Еще одно мгновение, и уже нет лица, там, где были глаза, «бегают две мыши», что суетливо и настороженно, поблескивая в полутьме, снуют на куче старого тряпья. Глазки-мыши, мыши-глазки. И это уже не мыши вообще, а вполне конкретные мыши, с которыми сталкиваются каждый день:

«…высунувши из темных нор остренькие морды, насторожа уши и моргая усом, они высматривают, не затаился ли где кот или шалун-мальчишка, и нюхают подозрительно самый воздух».

Здесь начинается чуть ли не особая мышиная история, поэтому всякое возвращение к основной линии повествования и будет шоком подобия неподобного.

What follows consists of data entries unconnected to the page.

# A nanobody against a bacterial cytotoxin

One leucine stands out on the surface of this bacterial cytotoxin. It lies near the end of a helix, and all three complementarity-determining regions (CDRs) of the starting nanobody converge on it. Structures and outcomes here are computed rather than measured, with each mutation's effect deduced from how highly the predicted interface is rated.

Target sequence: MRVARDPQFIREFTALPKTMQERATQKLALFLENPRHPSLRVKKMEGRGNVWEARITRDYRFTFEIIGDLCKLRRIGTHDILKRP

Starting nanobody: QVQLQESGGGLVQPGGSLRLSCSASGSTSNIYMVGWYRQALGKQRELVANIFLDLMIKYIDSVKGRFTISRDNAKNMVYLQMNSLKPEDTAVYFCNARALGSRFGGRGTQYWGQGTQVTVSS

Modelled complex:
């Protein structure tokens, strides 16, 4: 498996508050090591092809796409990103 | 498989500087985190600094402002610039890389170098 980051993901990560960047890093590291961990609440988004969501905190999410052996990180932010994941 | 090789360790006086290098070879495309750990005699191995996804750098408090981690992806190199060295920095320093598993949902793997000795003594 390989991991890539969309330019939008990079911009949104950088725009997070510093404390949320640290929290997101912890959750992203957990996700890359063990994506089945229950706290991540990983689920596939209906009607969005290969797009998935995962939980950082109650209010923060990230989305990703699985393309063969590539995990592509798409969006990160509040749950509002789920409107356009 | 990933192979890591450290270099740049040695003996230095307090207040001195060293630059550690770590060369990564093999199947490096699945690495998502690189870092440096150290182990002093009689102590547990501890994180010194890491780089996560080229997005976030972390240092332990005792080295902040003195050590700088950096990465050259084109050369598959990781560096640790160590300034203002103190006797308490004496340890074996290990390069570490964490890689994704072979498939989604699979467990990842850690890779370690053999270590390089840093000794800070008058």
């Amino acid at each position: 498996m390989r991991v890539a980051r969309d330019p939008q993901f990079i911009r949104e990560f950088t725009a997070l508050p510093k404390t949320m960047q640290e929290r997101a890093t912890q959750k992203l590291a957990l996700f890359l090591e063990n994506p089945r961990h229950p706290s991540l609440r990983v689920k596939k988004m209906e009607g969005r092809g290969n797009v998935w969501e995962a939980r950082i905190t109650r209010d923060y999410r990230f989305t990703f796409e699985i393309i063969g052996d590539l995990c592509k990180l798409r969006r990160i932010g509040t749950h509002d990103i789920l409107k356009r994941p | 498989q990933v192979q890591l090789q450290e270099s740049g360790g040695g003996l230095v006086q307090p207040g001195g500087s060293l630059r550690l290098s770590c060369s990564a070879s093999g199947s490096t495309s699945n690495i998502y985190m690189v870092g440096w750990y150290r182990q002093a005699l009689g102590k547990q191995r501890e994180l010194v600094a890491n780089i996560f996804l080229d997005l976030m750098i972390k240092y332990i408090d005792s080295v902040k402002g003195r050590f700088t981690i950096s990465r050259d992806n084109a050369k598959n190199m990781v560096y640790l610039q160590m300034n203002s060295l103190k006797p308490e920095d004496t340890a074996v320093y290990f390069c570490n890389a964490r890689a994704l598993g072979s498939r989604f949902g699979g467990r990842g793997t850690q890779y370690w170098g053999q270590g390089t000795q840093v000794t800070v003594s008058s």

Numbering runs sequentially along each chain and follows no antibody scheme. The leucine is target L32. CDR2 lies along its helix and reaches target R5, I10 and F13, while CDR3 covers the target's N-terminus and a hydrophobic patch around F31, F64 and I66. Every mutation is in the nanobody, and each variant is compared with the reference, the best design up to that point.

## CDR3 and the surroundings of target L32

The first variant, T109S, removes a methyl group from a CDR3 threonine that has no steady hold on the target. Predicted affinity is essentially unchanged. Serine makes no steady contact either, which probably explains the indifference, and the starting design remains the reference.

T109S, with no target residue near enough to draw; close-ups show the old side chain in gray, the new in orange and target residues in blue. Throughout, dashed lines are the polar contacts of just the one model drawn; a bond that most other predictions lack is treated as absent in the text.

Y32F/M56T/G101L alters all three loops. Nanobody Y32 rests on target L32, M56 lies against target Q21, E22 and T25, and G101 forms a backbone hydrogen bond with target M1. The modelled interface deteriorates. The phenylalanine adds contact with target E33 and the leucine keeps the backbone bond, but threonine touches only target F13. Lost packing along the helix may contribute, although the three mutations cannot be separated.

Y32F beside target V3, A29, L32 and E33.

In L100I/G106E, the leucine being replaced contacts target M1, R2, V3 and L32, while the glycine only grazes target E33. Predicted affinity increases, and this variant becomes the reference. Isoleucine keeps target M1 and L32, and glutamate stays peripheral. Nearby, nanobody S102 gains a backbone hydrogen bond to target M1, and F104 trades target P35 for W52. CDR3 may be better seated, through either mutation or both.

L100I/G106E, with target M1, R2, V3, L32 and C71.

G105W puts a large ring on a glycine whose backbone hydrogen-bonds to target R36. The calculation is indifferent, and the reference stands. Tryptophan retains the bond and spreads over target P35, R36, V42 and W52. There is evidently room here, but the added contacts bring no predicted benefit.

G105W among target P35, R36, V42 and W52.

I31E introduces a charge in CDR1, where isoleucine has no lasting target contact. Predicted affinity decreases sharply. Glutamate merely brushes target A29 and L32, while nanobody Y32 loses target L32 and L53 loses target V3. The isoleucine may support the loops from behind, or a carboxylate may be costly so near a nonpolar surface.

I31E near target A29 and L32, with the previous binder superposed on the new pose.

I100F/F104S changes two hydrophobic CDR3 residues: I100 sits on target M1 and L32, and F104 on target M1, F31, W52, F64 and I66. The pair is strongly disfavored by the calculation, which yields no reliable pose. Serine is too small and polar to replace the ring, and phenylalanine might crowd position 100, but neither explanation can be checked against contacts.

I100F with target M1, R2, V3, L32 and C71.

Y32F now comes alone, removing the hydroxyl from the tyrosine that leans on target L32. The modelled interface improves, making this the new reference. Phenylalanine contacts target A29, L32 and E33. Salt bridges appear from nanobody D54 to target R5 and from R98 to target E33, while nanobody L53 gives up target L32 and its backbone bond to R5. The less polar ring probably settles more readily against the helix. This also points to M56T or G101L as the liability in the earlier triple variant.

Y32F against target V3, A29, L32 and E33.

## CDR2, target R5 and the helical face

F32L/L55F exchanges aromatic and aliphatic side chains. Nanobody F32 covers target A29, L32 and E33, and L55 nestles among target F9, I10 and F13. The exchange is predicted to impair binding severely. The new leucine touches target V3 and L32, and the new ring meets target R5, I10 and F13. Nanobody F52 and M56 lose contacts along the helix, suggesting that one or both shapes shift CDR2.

Обычно целое образа распадается из-за сверхувеличения или сверхуменьшения составляющих его деталей, но для Гоголя эти силы — а это и есть силы подобия — указывают на пределы, в рамках которых действуют оптические эквиваленты.

Не прекращается игра между близким и удаленным, малым и большим, очень малым и очень большим, без которой не добиться гиперболики пространственных образов.

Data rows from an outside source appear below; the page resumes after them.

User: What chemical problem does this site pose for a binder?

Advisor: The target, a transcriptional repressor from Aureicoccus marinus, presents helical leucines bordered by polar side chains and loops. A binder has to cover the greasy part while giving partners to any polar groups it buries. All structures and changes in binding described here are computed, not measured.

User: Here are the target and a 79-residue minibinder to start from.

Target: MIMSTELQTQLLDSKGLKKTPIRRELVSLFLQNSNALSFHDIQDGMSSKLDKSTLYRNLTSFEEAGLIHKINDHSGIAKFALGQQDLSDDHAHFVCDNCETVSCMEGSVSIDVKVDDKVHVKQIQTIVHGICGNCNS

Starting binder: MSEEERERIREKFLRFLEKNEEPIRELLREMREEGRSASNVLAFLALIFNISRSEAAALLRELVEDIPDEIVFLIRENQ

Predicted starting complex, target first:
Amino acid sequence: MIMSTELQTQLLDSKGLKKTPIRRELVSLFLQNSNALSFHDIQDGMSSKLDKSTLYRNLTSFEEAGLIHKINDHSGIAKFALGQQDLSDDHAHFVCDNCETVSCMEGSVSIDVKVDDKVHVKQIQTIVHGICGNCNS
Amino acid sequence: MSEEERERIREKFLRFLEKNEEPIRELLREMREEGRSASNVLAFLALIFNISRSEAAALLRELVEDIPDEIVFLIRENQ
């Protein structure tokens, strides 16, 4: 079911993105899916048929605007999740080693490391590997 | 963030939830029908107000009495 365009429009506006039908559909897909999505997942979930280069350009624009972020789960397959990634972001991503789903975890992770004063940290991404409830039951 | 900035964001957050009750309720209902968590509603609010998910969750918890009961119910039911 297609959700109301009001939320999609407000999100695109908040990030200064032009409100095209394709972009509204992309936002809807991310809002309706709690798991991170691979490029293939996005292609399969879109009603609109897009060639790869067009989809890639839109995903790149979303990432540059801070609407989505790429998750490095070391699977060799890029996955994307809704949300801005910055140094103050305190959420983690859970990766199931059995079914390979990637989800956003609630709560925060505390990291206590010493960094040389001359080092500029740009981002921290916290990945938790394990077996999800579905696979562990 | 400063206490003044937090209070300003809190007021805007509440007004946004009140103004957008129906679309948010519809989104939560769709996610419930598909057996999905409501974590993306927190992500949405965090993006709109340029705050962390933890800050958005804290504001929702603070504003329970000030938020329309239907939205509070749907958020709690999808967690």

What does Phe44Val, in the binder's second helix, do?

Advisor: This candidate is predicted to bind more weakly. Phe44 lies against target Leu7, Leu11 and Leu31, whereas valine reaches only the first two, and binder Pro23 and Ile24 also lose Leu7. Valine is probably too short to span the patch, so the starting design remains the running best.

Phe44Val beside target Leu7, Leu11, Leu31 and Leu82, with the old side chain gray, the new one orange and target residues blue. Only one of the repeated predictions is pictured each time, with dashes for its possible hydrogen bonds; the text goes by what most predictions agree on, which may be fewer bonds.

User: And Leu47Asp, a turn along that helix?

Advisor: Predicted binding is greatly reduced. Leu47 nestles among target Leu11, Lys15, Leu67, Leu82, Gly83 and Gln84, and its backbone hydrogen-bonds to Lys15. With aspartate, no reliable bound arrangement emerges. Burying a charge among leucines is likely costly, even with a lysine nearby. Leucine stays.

Можно говорить даже о гоголевской оптической машине, которая, двигаясь вдоль и поперек, не перестает сканировать скрытый рельеф образов.

В гоголевском мире отсутствует всякая человеческая коммуникация: ни один персонаж не определяется ни тем, что он сообщает другому, ни тем, что другой сообщает ему.

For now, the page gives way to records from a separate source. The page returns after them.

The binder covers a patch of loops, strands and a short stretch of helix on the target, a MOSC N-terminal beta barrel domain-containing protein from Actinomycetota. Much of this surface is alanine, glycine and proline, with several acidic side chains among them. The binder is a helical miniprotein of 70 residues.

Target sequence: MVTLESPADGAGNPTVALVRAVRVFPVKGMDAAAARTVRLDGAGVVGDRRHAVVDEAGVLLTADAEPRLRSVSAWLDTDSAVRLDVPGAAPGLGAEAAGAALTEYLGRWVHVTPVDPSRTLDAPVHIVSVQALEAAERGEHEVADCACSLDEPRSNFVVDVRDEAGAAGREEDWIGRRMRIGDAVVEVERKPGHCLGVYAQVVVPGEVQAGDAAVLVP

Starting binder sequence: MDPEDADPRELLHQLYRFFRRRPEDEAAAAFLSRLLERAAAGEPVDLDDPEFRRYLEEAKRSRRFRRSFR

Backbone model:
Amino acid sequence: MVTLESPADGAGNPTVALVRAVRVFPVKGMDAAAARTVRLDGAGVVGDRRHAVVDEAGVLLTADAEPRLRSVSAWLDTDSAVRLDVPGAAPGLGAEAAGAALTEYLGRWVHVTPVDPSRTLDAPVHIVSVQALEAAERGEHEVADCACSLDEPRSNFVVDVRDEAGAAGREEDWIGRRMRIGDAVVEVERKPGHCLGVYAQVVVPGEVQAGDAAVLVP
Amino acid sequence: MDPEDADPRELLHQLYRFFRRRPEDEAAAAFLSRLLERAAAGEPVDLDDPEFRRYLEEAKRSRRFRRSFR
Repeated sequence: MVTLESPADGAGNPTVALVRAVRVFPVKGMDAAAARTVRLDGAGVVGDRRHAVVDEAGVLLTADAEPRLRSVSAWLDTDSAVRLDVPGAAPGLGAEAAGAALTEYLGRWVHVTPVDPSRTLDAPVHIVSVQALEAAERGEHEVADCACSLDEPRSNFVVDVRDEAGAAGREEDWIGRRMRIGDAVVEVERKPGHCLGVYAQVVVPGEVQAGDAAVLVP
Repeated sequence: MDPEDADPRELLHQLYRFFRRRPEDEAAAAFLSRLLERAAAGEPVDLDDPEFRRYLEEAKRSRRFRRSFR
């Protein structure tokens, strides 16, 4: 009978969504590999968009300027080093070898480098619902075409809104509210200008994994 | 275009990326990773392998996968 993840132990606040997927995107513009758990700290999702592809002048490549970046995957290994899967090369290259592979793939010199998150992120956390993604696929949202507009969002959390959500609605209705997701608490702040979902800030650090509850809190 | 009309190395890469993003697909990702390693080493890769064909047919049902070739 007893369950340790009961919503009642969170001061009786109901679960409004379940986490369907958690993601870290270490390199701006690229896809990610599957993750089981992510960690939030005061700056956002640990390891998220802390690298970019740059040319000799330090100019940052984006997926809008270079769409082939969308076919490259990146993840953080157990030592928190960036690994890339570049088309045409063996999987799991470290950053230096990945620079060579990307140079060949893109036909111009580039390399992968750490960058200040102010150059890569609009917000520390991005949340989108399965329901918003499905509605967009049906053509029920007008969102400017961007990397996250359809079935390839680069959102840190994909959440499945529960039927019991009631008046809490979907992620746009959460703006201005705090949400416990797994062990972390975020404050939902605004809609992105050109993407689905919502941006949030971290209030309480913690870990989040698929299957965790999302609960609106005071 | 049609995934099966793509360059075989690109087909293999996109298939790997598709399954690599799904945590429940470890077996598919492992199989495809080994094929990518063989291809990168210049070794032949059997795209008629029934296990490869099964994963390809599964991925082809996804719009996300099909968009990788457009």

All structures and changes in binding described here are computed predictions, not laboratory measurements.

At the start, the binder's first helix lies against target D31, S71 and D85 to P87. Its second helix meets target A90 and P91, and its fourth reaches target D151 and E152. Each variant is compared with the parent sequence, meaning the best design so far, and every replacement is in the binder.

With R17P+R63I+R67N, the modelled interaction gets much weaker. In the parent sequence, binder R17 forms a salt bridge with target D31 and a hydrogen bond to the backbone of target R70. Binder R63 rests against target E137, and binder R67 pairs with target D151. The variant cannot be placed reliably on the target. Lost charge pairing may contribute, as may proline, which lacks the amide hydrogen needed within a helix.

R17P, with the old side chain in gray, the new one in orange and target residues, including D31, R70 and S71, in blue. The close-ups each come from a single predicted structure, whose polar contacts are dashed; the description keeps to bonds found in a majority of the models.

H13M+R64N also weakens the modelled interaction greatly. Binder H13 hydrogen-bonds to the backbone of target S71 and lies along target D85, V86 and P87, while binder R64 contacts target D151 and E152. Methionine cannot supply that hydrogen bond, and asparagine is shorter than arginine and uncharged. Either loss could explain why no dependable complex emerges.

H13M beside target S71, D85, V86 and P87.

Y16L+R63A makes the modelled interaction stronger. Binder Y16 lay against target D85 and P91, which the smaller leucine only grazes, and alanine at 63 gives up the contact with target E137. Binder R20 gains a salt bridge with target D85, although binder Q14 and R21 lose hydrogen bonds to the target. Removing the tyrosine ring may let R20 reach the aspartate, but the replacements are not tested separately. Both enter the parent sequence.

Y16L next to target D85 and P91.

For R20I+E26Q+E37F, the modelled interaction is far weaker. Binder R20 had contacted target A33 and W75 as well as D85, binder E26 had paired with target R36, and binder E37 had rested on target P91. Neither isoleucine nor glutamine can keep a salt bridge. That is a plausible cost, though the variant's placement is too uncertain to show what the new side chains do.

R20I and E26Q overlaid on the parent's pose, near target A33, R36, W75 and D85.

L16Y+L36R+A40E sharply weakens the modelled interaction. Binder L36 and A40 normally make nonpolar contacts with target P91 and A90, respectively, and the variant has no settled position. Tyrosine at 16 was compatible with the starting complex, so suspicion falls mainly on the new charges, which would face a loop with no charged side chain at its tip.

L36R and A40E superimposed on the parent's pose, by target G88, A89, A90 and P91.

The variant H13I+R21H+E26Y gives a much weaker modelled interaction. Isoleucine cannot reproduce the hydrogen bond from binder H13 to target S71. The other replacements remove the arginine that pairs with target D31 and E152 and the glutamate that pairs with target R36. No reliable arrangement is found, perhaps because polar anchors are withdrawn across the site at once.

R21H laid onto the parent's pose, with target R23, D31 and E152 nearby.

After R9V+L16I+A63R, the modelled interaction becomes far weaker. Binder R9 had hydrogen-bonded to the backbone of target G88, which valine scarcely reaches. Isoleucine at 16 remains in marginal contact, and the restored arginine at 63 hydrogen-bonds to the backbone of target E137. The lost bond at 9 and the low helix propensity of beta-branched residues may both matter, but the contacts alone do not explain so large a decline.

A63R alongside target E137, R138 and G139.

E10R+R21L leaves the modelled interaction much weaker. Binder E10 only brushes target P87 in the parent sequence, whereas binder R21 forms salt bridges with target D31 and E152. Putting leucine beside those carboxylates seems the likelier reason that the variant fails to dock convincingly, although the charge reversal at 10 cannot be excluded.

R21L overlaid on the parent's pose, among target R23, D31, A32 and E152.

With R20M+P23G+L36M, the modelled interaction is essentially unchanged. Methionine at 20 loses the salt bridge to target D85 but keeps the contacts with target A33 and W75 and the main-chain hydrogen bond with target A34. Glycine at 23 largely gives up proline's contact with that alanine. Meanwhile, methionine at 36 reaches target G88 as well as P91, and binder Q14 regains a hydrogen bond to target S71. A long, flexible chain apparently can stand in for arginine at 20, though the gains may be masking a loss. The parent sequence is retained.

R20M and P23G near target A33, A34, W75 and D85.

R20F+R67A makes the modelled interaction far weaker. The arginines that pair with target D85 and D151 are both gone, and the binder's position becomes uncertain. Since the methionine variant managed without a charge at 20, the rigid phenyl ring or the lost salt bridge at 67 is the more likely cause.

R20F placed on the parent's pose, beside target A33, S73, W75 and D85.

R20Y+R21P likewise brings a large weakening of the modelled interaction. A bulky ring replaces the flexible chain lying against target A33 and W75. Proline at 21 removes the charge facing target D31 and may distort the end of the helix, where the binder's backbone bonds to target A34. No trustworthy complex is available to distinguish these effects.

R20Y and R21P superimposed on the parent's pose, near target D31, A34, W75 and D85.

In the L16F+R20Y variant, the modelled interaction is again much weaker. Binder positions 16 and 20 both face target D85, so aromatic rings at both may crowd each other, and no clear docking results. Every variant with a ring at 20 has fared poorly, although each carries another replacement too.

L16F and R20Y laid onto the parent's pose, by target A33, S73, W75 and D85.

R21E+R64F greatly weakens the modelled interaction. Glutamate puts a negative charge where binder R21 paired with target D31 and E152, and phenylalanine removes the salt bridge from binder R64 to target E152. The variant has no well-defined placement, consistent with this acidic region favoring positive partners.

Есть двойники, но нет, как мы указывали, Другого, вот почему двойники ничем не отличаются от оригинала.

Персонажи не видят, не слушают, не чувствуют, их существование легко замещается механикой оптических эквивалентов, которая управляет ими как животными автоматами. Принуждающая сила эквивалента — в силе подобия.

Вещи не сравнимы в своей референциальной замкнутости и автономии, они могут быть уподоблены только благодаря чему-то третьему, и это третье —

117

язык. Уподобление живого и мертвого, неподвижного и быстрого, темного и светлого, твердого и жидкого возможно только в языке.

Именно язык обладает той необходимой силой трансцендирования вещей, именно он и создает удивительную решетку уподоблений, за которой признается сила реальности.

Именно язык заполняет мир «вторыми вещами», имеющими жизнь и эффект присутствия только в нем самом.

Так, например, словечко «как» (сравнительно-уподобительный сигнал) становится знаком тотальной мимикрии вещей мира.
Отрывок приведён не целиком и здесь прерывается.